Problem details: Output exactly, and only, the stretch of lines beginning at the line with "Binder F38Y beside target M116." and ending at the last line of the listing below. Drop the pictures.

Extracted data:
- - -

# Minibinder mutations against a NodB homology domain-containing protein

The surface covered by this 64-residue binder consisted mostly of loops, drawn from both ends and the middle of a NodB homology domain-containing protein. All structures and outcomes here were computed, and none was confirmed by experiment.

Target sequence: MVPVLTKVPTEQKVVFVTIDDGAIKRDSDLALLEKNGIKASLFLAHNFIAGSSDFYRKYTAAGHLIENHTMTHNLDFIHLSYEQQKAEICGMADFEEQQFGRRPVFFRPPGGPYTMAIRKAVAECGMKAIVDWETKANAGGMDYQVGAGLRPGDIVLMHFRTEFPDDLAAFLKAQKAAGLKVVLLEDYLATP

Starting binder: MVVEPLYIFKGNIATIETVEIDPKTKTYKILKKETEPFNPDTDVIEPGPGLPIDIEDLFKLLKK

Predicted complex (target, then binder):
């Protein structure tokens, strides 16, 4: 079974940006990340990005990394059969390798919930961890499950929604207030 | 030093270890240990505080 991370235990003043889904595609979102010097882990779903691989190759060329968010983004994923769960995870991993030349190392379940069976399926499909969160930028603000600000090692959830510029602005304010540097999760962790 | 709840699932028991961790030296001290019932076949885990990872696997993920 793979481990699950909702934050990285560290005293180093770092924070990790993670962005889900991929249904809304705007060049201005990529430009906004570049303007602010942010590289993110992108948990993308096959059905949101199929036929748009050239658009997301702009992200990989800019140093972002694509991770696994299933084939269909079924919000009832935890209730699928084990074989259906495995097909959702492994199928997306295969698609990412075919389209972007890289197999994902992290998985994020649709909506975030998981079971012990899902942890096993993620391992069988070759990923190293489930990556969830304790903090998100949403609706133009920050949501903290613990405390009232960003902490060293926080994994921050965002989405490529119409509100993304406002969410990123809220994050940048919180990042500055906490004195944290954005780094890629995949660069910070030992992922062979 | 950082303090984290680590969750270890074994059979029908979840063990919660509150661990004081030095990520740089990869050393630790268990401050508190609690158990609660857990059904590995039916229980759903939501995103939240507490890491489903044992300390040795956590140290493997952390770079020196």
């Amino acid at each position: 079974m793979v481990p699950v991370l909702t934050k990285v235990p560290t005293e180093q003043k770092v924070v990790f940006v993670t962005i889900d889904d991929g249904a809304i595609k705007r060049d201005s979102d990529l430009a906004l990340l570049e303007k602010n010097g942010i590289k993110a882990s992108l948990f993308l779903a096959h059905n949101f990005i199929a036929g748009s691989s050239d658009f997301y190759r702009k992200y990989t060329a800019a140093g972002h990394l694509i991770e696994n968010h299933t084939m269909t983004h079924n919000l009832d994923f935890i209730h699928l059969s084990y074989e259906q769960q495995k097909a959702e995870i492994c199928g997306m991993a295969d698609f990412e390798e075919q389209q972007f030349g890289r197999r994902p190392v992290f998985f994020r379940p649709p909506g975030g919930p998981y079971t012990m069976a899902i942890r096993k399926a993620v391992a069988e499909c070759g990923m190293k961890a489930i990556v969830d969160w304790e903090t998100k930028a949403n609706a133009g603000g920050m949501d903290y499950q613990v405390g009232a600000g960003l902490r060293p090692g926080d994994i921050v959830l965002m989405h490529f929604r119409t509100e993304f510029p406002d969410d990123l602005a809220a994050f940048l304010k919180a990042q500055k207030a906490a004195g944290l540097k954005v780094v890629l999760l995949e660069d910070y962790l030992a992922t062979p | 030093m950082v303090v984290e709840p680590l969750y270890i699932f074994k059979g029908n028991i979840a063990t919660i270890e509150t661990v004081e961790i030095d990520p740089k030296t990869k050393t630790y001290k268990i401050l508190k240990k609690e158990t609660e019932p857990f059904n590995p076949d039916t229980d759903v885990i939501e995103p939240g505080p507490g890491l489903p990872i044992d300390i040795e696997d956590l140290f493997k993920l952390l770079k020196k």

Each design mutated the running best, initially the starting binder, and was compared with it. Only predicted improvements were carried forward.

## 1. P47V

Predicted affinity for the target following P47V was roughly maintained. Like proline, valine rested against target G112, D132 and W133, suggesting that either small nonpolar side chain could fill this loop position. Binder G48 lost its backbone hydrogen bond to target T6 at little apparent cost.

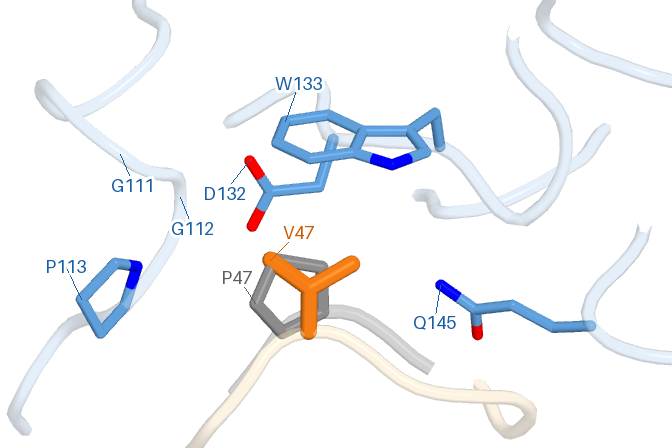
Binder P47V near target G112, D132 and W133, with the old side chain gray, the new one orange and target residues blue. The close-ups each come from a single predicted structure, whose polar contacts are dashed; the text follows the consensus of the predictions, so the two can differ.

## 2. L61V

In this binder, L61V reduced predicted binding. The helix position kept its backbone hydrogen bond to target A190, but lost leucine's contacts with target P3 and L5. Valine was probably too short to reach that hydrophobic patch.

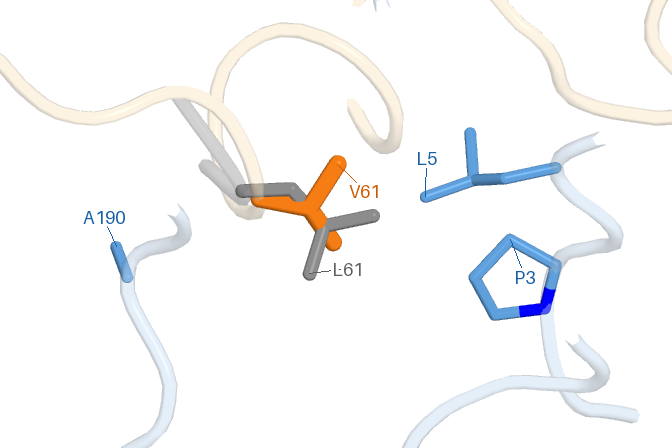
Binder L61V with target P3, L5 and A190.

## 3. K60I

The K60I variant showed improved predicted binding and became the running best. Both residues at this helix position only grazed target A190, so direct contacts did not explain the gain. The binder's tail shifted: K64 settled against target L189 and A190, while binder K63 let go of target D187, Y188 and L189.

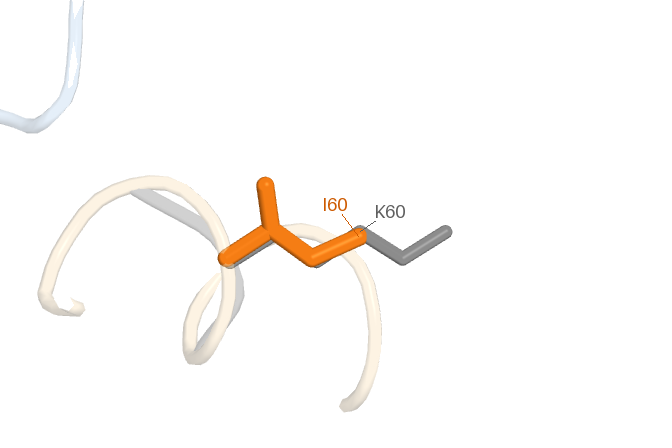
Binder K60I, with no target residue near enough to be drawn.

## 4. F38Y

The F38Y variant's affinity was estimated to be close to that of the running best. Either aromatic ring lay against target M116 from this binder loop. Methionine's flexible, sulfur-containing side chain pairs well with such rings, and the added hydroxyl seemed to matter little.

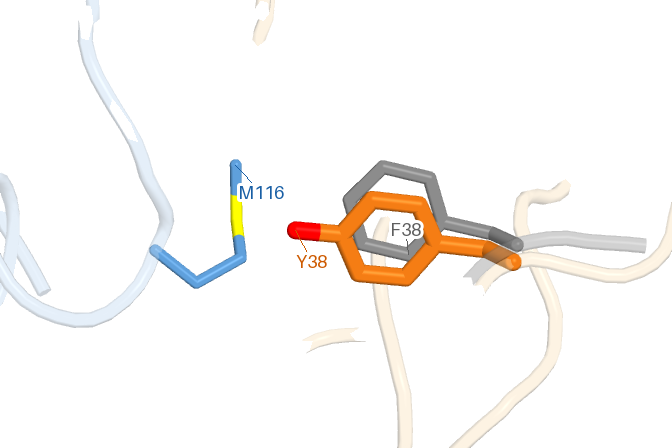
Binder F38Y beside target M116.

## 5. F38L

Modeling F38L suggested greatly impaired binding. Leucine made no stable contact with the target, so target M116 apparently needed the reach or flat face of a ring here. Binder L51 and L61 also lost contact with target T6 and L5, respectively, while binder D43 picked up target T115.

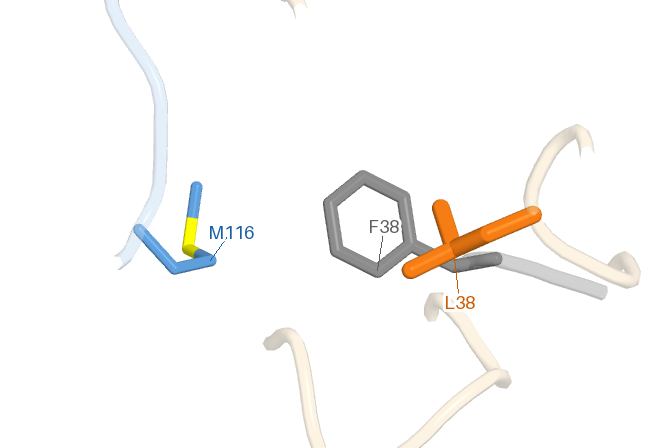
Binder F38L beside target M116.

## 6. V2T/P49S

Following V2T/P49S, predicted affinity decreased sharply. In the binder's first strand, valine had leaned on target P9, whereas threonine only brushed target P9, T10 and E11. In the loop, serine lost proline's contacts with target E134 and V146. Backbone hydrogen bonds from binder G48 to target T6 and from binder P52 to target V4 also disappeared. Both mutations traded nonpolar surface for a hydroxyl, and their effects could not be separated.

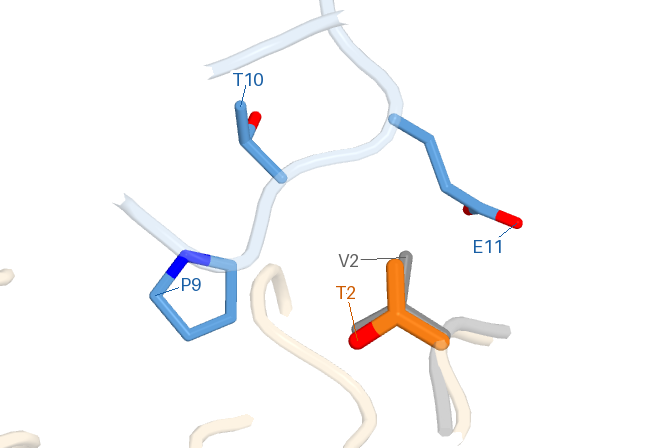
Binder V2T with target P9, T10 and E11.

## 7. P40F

- - -

Answer to this problem:
Binder F38Y beside target M116.

## 5. F38L

Modeling F38L suggested greatly impaired binding. Leucine made no stable contact with the target, so target M116 apparently needed the reach or flat face of a ring here. Binder L51 and L61 also lost contact with target T6 and L5, respectively, while binder D43 picked up target T115.

Binder F38L beside target M116.

## 6. V2T/P49S

Following V2T/P49S, predicted affinity decreased sharply. In the binder's first strand, valine had leaned on target P9, whereas threonine only brushed target P9, T10 and E11. In the loop, serine lost proline's contacts with target E134 and V146. Backbone hydrogen bonds from binder G48 to target T6 and from binder P52 to target V4 also disappeared. Both mutations traded nonpolar surface for a hydroxyl, and their effects could not be separated.

Binder V2T with target P9, T10 and E11.

## 7. P40F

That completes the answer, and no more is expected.